TASK MATERIAL Start Marker

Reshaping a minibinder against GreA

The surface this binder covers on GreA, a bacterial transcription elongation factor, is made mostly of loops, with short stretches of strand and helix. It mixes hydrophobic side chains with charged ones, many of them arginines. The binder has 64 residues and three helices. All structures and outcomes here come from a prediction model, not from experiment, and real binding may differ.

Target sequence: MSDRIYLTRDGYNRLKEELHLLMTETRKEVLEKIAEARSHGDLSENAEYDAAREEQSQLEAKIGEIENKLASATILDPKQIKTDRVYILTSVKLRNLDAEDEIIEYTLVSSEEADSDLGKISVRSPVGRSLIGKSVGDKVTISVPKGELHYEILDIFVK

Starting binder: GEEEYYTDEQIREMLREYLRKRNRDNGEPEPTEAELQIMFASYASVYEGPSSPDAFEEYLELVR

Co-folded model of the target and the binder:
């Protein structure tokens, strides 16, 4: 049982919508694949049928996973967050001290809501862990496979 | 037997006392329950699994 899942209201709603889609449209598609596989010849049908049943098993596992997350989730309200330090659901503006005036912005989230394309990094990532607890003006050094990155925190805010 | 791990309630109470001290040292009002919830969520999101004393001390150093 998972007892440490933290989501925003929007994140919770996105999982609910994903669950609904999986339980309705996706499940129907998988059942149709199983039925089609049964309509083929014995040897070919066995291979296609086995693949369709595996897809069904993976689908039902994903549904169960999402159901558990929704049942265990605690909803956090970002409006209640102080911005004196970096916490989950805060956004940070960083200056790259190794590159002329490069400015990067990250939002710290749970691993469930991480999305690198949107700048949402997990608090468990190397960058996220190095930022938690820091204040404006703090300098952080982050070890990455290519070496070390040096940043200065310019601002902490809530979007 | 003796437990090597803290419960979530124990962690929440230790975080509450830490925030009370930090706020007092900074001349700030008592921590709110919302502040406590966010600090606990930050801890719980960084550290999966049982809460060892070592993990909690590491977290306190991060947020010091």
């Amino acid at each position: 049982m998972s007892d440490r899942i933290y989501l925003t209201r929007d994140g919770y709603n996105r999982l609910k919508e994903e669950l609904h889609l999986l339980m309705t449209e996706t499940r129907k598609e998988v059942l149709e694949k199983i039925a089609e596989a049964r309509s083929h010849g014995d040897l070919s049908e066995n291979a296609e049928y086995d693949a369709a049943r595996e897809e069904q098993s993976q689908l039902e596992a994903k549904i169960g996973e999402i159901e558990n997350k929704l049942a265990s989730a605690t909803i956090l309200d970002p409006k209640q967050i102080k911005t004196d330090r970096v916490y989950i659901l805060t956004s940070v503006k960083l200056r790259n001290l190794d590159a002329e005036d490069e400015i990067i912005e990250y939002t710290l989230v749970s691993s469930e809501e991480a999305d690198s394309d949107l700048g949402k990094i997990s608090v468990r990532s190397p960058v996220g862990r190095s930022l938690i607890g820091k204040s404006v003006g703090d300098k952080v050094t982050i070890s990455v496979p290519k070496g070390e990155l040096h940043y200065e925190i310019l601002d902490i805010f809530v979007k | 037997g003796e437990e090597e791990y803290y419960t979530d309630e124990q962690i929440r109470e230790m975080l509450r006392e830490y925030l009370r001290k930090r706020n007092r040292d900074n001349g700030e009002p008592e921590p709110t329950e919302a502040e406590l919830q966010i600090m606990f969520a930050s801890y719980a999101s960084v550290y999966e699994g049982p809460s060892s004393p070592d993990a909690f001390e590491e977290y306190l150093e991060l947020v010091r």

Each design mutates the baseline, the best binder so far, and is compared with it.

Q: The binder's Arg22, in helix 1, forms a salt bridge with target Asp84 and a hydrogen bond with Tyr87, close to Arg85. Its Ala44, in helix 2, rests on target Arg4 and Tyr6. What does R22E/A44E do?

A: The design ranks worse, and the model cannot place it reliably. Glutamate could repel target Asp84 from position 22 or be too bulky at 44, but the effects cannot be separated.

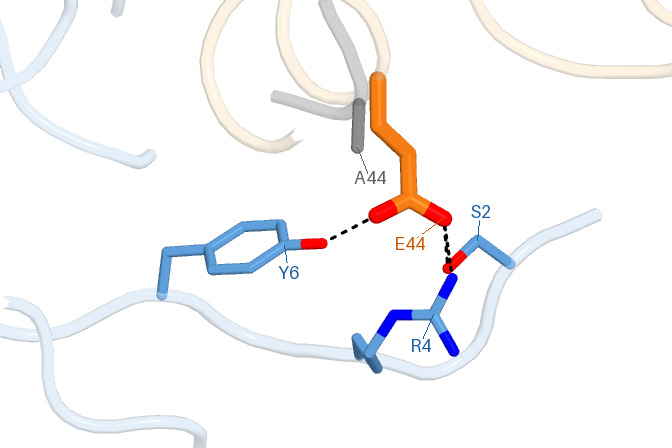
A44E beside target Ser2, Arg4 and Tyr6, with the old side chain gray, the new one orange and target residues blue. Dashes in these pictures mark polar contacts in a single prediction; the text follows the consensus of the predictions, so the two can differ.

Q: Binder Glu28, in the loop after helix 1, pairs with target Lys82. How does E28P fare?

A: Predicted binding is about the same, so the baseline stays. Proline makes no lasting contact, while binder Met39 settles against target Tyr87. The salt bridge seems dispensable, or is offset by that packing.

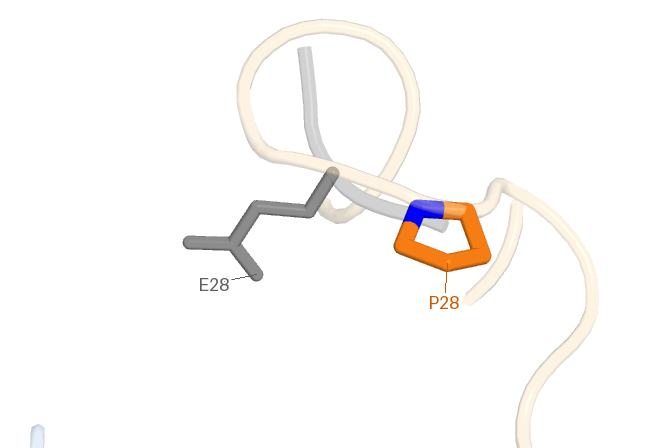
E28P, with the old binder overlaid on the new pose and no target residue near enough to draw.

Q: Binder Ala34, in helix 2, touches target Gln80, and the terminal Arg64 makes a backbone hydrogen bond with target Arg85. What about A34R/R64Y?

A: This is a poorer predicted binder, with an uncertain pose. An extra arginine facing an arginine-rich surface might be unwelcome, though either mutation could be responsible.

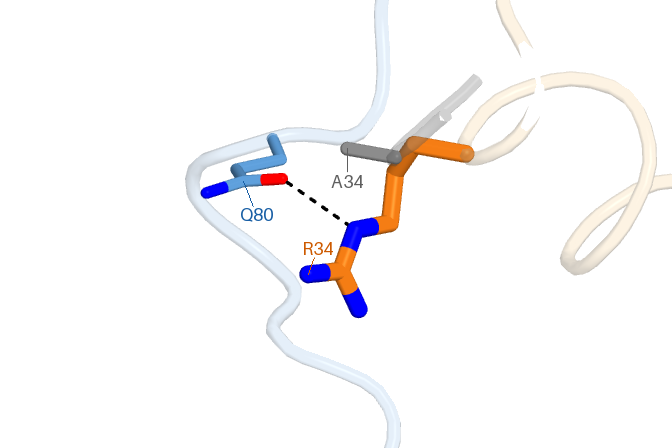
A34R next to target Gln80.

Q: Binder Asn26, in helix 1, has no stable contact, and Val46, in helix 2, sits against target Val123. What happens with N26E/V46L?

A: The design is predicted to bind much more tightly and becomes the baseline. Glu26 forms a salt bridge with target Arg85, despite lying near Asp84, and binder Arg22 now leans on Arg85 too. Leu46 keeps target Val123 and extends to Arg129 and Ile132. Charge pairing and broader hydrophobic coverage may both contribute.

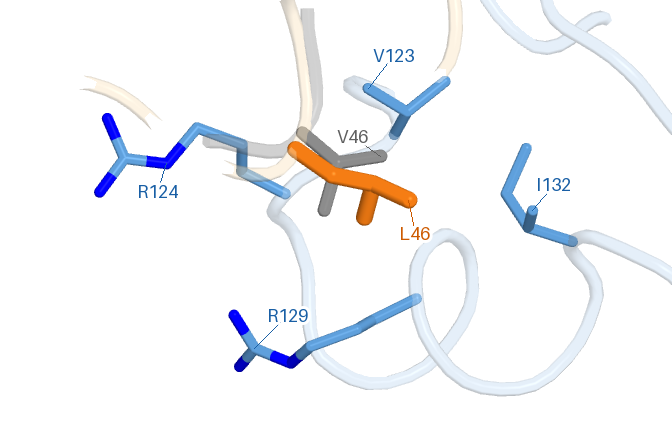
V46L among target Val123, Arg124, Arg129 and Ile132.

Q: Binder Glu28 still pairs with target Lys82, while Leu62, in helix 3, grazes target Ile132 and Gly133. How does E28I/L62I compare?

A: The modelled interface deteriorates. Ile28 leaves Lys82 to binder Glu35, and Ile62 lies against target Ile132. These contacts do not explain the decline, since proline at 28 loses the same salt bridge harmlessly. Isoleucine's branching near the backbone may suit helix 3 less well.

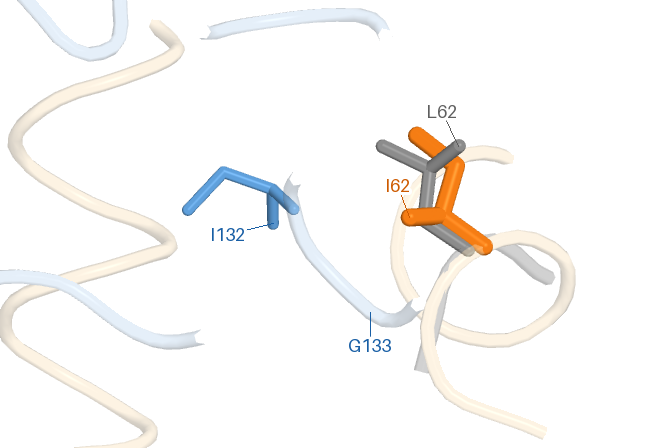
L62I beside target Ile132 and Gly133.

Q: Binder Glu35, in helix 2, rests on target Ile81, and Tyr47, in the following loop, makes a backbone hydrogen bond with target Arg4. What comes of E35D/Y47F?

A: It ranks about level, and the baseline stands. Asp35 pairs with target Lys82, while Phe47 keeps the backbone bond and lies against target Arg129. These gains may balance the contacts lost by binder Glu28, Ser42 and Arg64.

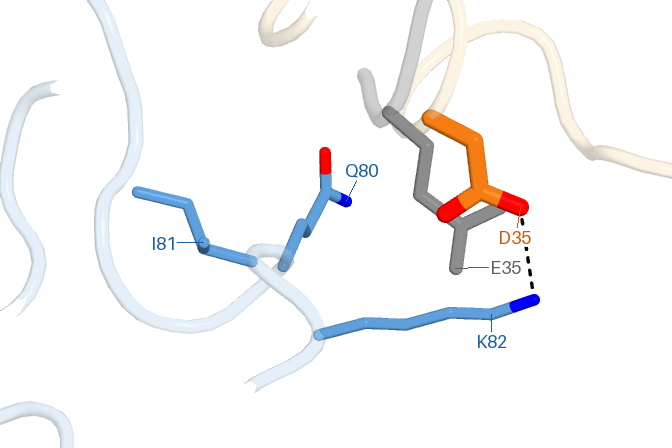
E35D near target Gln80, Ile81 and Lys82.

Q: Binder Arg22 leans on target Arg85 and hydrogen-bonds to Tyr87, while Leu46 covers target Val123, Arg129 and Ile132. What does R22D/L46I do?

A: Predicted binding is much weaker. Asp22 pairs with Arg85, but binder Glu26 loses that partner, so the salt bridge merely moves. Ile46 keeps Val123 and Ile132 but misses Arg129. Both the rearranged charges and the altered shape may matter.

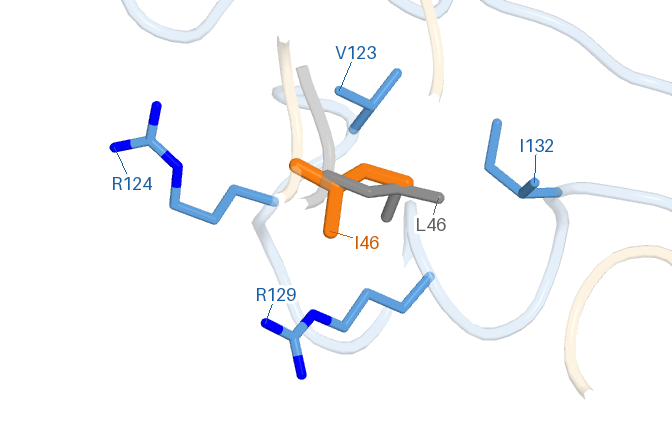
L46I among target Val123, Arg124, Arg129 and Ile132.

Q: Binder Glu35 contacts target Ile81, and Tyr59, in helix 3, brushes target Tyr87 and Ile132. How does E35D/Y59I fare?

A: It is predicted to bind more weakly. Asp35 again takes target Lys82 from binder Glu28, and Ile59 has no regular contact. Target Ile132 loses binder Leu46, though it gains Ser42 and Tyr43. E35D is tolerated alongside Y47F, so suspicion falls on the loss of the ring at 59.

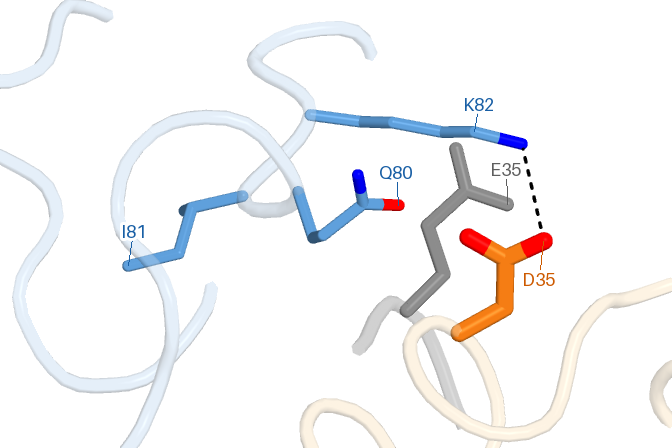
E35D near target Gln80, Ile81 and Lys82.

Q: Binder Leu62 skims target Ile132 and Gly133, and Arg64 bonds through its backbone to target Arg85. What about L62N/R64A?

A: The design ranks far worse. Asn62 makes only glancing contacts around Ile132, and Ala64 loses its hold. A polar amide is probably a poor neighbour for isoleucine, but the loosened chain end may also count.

TASK MATERIAL End Marker

TASK STATEMENT:
Your reply is to repeat, unchanged, the lines above running from the one with "Q: Binder Glu35, in" up to and including the one with "A: It ranks".

ANSWER BELOW:
Q: Binder Glu35, in helix 2, rests on target Ile81, and Tyr47, in the following loop, makes a backbone hydrogen bond with target Arg4. What comes of E35D/Y47F?

A: It ranks about level, and the baseline stands. Asp35 pairs with target Lys82, while Phe47 keeps the backbone bond and lies against target Arg129. These gains may balance the contacts lost by binder Glu28, Ser42 and Arg64.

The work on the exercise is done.